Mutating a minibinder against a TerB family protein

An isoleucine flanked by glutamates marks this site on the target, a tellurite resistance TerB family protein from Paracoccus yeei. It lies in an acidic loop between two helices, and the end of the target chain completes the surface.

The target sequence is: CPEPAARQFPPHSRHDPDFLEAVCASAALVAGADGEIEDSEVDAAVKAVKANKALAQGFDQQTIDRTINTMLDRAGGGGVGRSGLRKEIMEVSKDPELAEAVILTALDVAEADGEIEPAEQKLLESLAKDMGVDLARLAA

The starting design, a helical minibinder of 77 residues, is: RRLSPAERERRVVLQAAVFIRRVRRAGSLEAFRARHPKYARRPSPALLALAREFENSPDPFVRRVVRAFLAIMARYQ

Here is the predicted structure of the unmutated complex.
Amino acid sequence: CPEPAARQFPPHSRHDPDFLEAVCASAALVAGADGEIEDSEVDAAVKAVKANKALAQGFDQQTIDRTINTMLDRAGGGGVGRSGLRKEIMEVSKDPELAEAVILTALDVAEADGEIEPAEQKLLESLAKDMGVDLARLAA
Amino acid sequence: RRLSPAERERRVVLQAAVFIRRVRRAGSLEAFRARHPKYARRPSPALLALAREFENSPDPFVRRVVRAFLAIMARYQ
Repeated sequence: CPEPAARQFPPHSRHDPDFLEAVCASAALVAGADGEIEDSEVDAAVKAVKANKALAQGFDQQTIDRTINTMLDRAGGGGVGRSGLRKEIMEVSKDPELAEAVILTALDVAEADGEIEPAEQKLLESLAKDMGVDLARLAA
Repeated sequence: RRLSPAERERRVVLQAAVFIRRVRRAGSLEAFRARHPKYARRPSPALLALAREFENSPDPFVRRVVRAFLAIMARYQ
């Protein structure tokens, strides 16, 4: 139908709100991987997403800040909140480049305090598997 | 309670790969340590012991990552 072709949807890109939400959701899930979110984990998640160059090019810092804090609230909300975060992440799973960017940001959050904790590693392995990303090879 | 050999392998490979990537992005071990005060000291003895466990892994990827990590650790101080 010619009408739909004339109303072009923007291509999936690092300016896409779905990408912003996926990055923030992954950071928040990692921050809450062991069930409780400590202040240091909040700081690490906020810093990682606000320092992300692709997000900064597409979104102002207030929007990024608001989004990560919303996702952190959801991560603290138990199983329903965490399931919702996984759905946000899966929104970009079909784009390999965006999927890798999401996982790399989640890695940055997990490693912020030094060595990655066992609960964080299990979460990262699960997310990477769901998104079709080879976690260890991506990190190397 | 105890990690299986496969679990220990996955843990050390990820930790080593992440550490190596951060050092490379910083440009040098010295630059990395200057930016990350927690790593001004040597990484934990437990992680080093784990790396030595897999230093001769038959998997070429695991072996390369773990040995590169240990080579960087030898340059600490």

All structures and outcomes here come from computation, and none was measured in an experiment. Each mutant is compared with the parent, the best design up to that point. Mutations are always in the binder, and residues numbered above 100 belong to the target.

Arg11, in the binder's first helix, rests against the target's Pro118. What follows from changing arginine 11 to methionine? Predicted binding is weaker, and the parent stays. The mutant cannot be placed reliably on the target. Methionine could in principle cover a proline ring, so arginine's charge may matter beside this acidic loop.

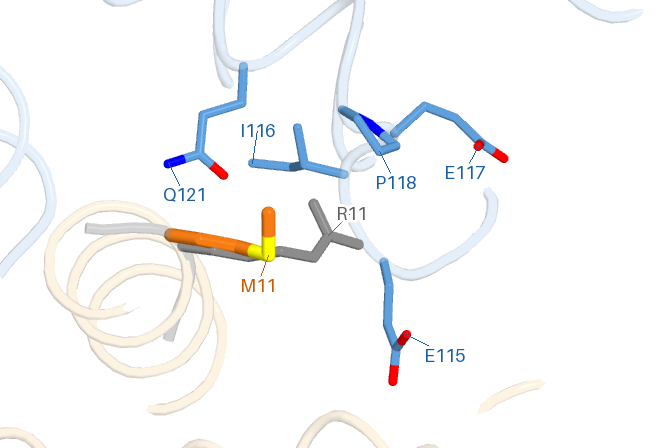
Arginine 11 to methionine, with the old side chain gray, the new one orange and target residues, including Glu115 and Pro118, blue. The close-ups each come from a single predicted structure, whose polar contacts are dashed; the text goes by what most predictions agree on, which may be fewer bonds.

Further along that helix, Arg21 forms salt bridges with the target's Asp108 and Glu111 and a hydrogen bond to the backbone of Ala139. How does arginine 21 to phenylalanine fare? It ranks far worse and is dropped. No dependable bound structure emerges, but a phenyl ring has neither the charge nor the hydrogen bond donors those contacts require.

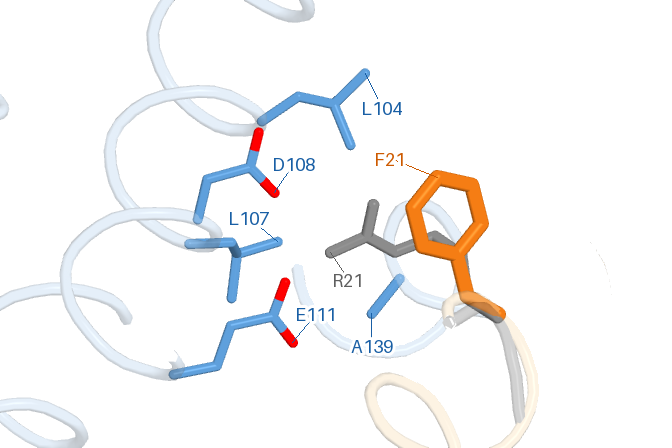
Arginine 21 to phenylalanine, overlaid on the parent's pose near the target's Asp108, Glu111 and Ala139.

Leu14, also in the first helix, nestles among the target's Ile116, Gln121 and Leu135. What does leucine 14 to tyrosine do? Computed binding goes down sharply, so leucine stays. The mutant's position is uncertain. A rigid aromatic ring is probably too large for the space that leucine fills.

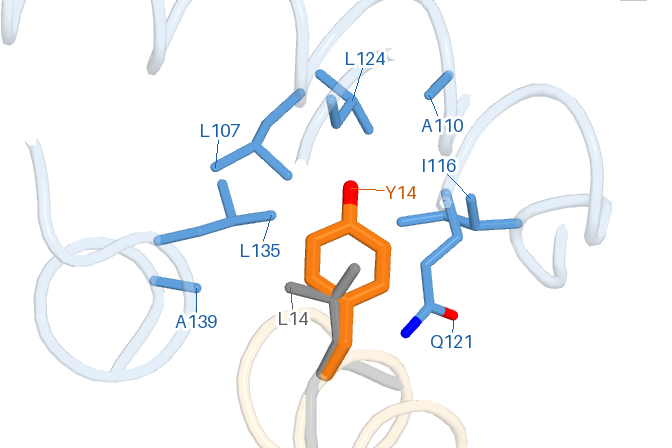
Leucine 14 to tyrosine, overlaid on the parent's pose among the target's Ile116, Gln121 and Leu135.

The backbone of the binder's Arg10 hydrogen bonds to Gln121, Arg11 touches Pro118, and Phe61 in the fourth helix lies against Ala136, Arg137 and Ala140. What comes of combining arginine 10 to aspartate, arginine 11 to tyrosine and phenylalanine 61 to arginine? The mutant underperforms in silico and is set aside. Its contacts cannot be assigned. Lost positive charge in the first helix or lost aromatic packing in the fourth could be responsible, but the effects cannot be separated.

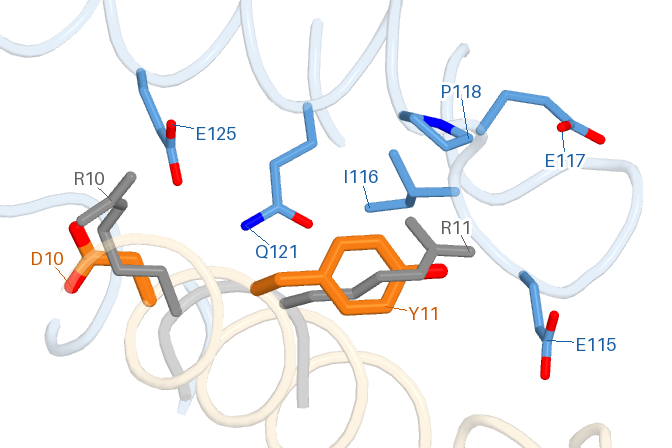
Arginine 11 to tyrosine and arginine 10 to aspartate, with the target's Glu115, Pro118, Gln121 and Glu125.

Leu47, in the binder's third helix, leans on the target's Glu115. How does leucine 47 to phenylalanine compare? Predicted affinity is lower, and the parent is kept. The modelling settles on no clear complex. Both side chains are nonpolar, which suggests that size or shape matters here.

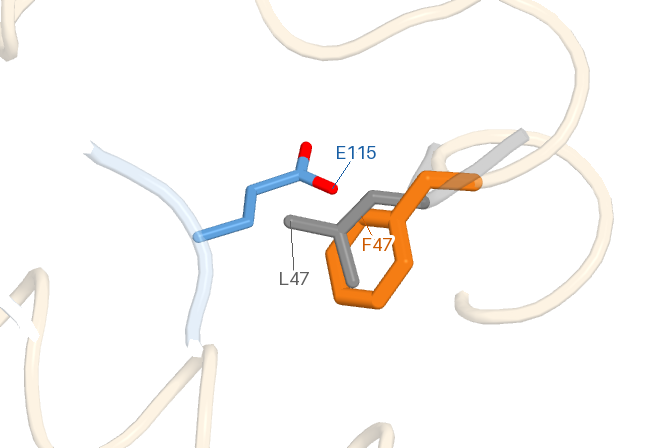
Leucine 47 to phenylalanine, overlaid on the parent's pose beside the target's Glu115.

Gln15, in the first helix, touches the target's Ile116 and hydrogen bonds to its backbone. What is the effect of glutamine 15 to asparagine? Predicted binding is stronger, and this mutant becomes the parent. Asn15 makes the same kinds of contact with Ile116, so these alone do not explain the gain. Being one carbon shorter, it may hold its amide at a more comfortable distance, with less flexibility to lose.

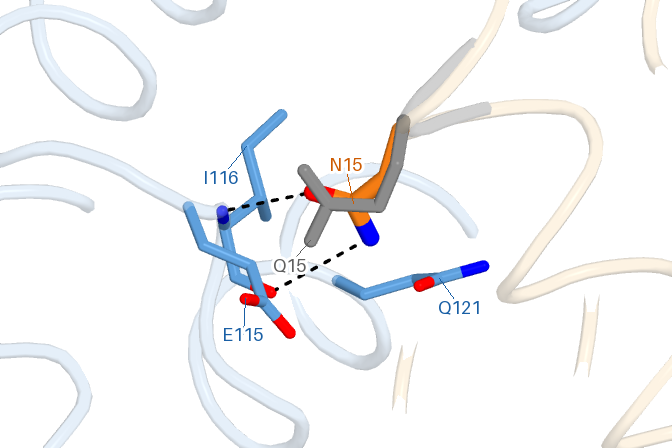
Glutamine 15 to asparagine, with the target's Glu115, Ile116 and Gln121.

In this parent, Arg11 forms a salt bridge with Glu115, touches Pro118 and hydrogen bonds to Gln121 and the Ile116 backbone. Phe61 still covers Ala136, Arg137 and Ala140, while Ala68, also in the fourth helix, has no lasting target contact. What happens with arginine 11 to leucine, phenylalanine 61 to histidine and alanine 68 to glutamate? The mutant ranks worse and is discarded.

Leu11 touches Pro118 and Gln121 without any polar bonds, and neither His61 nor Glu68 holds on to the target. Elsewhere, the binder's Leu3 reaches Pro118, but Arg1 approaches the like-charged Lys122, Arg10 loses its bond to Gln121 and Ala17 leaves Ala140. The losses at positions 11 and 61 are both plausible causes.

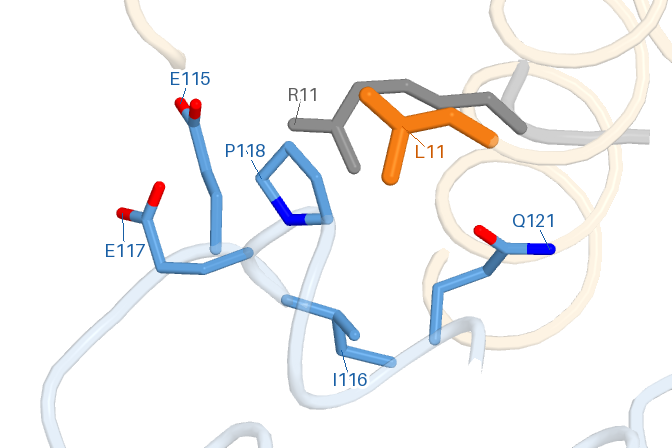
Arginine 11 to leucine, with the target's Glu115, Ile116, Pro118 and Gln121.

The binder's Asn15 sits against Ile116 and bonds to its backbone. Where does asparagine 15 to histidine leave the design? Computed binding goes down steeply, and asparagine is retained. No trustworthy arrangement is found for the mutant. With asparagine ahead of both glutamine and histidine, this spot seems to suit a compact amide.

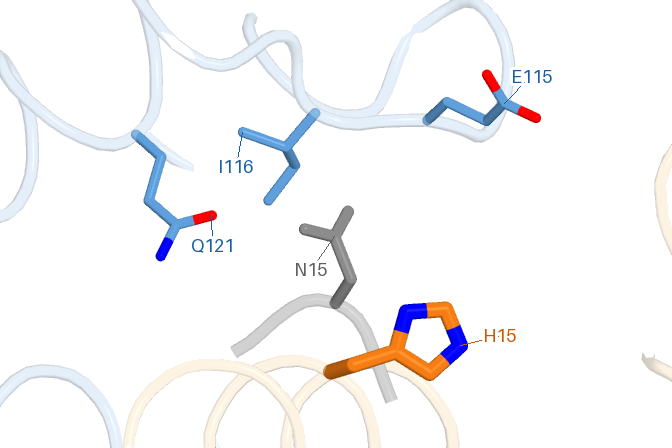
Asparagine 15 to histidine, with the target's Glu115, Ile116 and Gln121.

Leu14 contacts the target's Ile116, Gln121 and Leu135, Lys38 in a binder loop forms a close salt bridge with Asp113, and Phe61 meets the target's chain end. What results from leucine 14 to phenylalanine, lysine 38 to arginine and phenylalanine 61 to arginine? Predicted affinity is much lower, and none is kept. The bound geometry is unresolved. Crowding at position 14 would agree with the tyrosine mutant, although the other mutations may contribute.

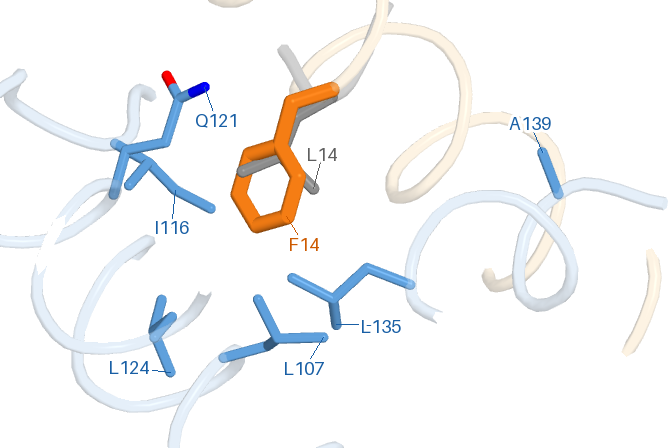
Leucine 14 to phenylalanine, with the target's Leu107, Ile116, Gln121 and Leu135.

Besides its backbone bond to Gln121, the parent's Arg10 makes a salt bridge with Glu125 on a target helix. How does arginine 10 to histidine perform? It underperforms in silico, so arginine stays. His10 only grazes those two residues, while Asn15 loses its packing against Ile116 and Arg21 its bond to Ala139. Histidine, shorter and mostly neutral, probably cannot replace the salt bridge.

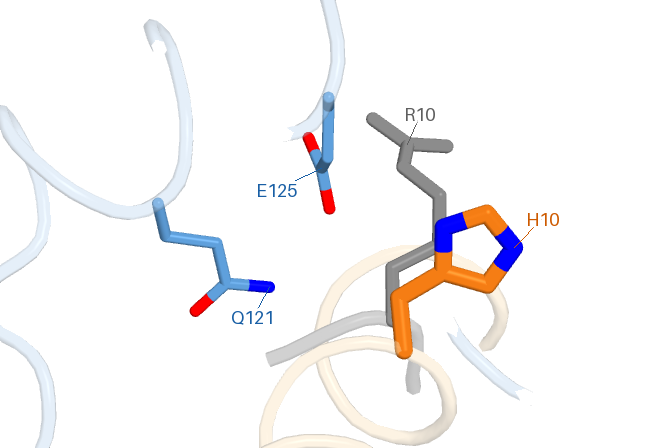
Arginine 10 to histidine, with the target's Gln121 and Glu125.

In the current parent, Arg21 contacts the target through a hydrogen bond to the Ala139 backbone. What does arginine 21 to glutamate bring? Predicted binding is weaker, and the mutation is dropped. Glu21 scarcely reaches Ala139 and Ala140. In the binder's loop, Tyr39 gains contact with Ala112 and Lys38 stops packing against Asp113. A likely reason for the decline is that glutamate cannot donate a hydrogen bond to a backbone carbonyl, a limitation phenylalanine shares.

◆ ◆ ◆

▶ [PROBLEM DETAILS] Reproduce the lines above starting at the one with "Leucine 14 to tyrosine, overlaid" and ending at the one with "In this parent, Arg11", both included, exactly and with no pictures.

▶ [ANSWER AREA]
Leucine 14 to tyrosine, overlaid on the parent's pose among the target's Ile116, Gln121 and Leu135.

The backbone of the binder's Arg10 hydrogen bonds to Gln121, Arg11 touches Pro118, and Phe61 in the fourth helix lies against Ala136, Arg137 and Ala140. What comes of combining arginine 10 to aspartate, arginine 11 to tyrosine and phenylalanine 61 to arginine? The mutant underperforms in silico and is set aside. Its contacts cannot be assigned. Lost positive charge in the first helix or lost aromatic packing in the fourth could be responsible, but the effects cannot be separated.

Arginine 11 to tyrosine and arginine 10 to aspartate, with the target's Glu115, Pro118, Gln121 and Glu125.

Leu47, in the binder's third helix, leans on the target's Glu115. How does leucine 47 to phenylalanine compare? Predicted affinity is lower, and the parent is kept. The modelling settles on no clear complex. Both side chains are nonpolar, which suggests that size or shape matters here.

Leucine 47 to phenylalanine, overlaid on the parent's pose beside the target's Glu115.

Gln15, in the first helix, touches the target's Ile116 and hydrogen bonds to its backbone. What is the effect of glutamine 15 to asparagine? Predicted binding is stronger, and this mutant becomes the parent. Asn15 makes the same kinds of contact with Ile116, so these alone do not explain the gain. Being one carbon shorter, it may hold its amide at a more comfortable distance, with less flexibility to lose.

Glutamine 15 to asparagine, with the target's Glu115, Ile116 and Gln121.

In this parent, Arg11 forms a salt bridge with Glu115, touches Pro118 and hydrogen bonds to Gln121 and the Ile116 backbone. Phe61 still covers Ala136, Arg137 and Ala140, while Ala68, also in the fourth helix, has no lasting target contact. What happens with arginine 11 to leucine, phenylalanine 61 to histidine and alanine 68 to glutamate? The mutant ranks worse and is discarded.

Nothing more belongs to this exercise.